Monday, April 25, 2016



Francesco

Conversion Rates: A Measurement Problem

In Chapter 4, Sen alerts the reader to discrepancies between the traditional conception of income-based poverty and a capability-based approach to understanding poverty, noting that the former cannot properly account for situations in which income inequality is not the only factor limiting capabilities. Sen goes on to give various examples of “spaces” where income is an inadequate measure for freedom—the handicapped, gender preferences within families, relative wealth, and so on. He considers the massive unemployment in Western Europe, lack of health care in the United States despite higher incomes, and low rates of literacy in Southeast Asia and sub-Saharan Africa to all be markers of non-income poverty. Sen does not attempt any weighing of freedoms in Chapter 4; he notably mentions that “[he has] also not attempted to produce an “aggregate” measure of deprivation, based on “weighting” the different aspects of capability deprivation. A constructed aggregate may often be far less interesting for policy analysis than the substantive pattern of diverse performances” (Sen 103). Although he later points to democracy and public discourse as the appropriate arena for determining which freedoms ought to preside over the others (if at all), I can’t seem to get past the hurdle of calculating the various paths to increased freedom in separate cases.
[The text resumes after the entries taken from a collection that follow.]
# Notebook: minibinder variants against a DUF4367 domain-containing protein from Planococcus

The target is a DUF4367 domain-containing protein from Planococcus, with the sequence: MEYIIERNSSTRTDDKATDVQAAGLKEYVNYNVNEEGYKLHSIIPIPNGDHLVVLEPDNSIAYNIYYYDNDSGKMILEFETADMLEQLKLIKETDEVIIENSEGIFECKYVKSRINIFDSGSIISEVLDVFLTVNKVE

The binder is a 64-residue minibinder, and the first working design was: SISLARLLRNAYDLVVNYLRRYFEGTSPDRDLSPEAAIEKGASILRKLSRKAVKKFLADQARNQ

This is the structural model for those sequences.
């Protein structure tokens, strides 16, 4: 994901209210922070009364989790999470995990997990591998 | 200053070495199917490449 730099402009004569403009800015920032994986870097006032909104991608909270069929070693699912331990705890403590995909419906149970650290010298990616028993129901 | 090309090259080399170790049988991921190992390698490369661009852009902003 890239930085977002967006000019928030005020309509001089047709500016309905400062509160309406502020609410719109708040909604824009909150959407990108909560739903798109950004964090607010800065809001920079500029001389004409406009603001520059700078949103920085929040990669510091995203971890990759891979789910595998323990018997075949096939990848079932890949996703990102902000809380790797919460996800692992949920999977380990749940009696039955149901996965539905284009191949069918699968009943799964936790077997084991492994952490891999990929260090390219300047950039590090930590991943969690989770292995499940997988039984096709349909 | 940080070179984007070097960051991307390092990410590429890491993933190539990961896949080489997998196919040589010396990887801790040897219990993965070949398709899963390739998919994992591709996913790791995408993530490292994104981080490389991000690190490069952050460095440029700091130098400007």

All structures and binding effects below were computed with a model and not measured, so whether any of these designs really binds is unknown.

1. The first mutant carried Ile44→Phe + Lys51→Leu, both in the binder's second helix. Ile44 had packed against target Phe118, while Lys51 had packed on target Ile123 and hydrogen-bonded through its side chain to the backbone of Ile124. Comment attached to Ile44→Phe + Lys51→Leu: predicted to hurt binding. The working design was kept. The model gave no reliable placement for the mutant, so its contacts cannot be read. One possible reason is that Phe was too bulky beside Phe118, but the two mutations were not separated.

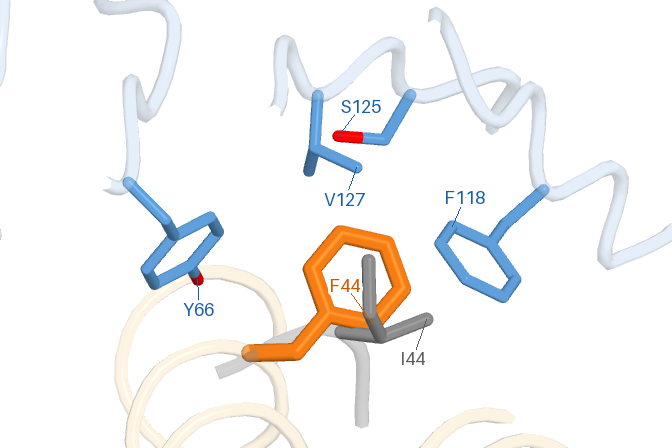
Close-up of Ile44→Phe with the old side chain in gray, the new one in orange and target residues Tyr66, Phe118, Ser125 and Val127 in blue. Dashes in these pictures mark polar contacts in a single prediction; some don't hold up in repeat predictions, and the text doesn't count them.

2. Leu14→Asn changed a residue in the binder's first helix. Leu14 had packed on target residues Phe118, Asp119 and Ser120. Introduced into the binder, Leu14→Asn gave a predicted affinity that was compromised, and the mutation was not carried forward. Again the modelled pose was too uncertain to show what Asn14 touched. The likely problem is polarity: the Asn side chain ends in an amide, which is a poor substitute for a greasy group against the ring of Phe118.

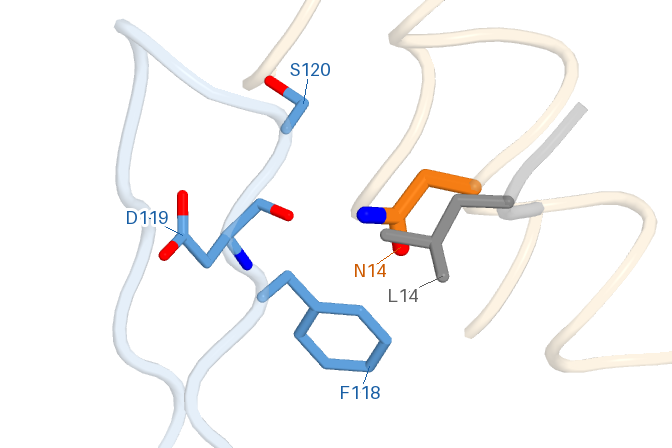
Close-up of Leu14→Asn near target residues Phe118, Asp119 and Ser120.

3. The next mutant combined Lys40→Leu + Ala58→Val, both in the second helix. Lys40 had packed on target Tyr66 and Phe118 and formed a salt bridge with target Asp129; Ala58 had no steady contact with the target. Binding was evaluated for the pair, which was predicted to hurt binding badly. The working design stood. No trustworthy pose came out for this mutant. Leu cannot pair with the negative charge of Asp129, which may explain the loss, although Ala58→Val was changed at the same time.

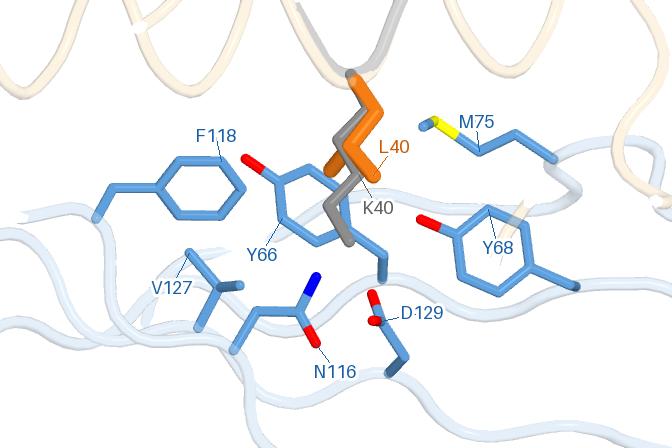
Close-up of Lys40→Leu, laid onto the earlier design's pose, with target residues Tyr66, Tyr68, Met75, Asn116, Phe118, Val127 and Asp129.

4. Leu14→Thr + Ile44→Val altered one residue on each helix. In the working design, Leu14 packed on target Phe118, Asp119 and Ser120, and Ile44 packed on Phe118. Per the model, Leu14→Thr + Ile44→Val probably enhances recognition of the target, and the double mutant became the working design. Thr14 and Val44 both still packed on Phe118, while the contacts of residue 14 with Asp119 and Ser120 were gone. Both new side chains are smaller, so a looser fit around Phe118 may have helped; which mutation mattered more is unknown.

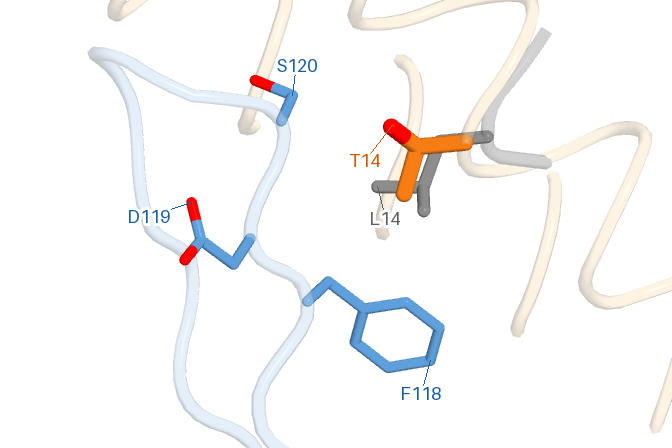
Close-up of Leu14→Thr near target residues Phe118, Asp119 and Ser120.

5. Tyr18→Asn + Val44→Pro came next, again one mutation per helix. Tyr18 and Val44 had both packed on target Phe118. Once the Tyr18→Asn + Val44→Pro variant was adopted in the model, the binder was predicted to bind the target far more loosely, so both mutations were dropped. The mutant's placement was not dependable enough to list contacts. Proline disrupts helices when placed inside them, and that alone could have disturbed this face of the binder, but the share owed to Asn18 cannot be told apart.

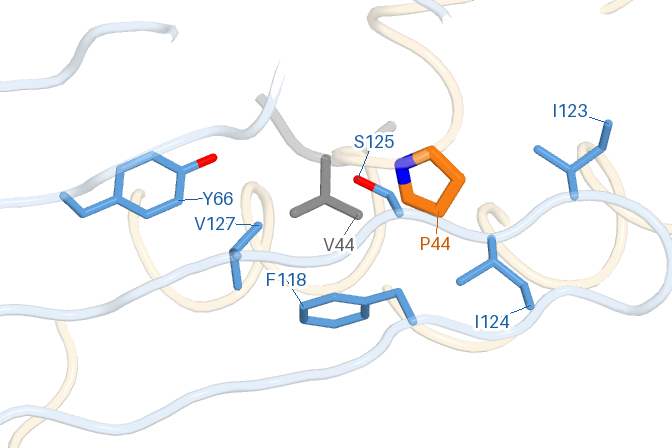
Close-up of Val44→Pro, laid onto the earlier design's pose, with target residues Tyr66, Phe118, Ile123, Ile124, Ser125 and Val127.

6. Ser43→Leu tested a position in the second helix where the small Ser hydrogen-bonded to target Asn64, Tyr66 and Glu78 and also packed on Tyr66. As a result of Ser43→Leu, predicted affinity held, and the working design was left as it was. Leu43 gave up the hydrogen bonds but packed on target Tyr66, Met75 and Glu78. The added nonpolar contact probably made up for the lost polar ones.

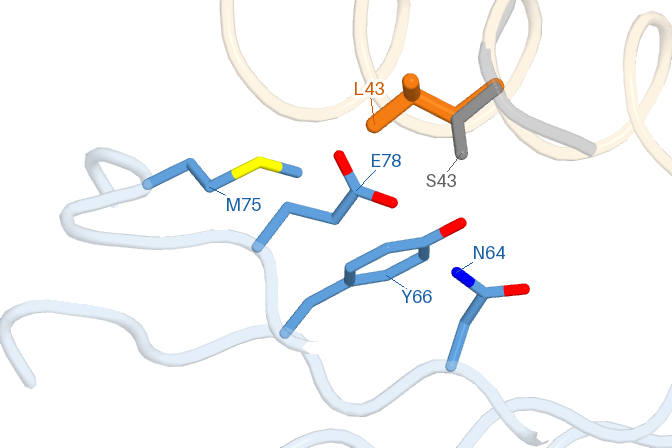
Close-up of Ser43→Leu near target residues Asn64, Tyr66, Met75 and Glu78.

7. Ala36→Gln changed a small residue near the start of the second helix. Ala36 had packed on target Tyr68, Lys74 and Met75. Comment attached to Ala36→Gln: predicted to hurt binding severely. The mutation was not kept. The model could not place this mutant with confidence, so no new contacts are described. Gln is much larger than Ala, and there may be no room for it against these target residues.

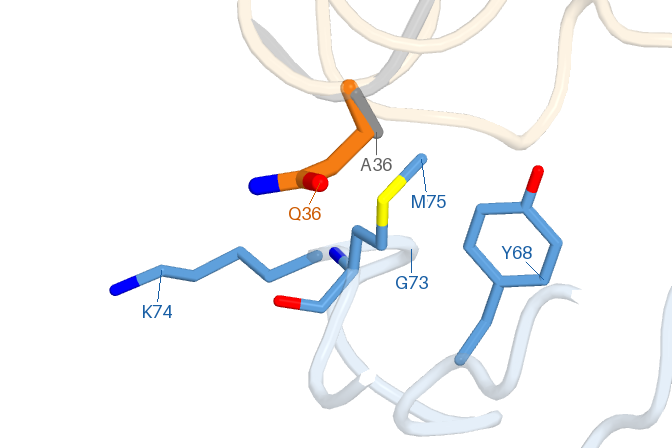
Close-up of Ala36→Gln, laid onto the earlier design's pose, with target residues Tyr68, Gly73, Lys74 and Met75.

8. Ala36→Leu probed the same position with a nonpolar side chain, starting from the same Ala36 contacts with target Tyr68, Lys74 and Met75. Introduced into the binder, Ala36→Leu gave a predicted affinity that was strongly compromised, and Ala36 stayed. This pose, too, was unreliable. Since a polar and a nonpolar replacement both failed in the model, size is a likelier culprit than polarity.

As Sen notes, there are all sorts of factors affecting how one garners freedom in any given situation. Social exclusion can be seen as a form of poverty, but how do we determine exactly what basket of goods an individual in Missouri needs to avoid ostracism? Sure, she might a need a cellphone, but what kind? A smartphone? An Apple smartphone? Will any car suffice? Or does it need to be a model newer than 1995? I know that data collection and surveys are immensely powerful in giving answers to such questions, but wouldn’t we need a team of researchers to visit every small town in the world for a minimum of a few days to determine such specifics? If it were a collective effort, we could envision mass volunteering as was done with the Cuban Literacy Campaign over the course of 1961. Is this sort of data collection necessitated by Sen’s argument or am I missing something?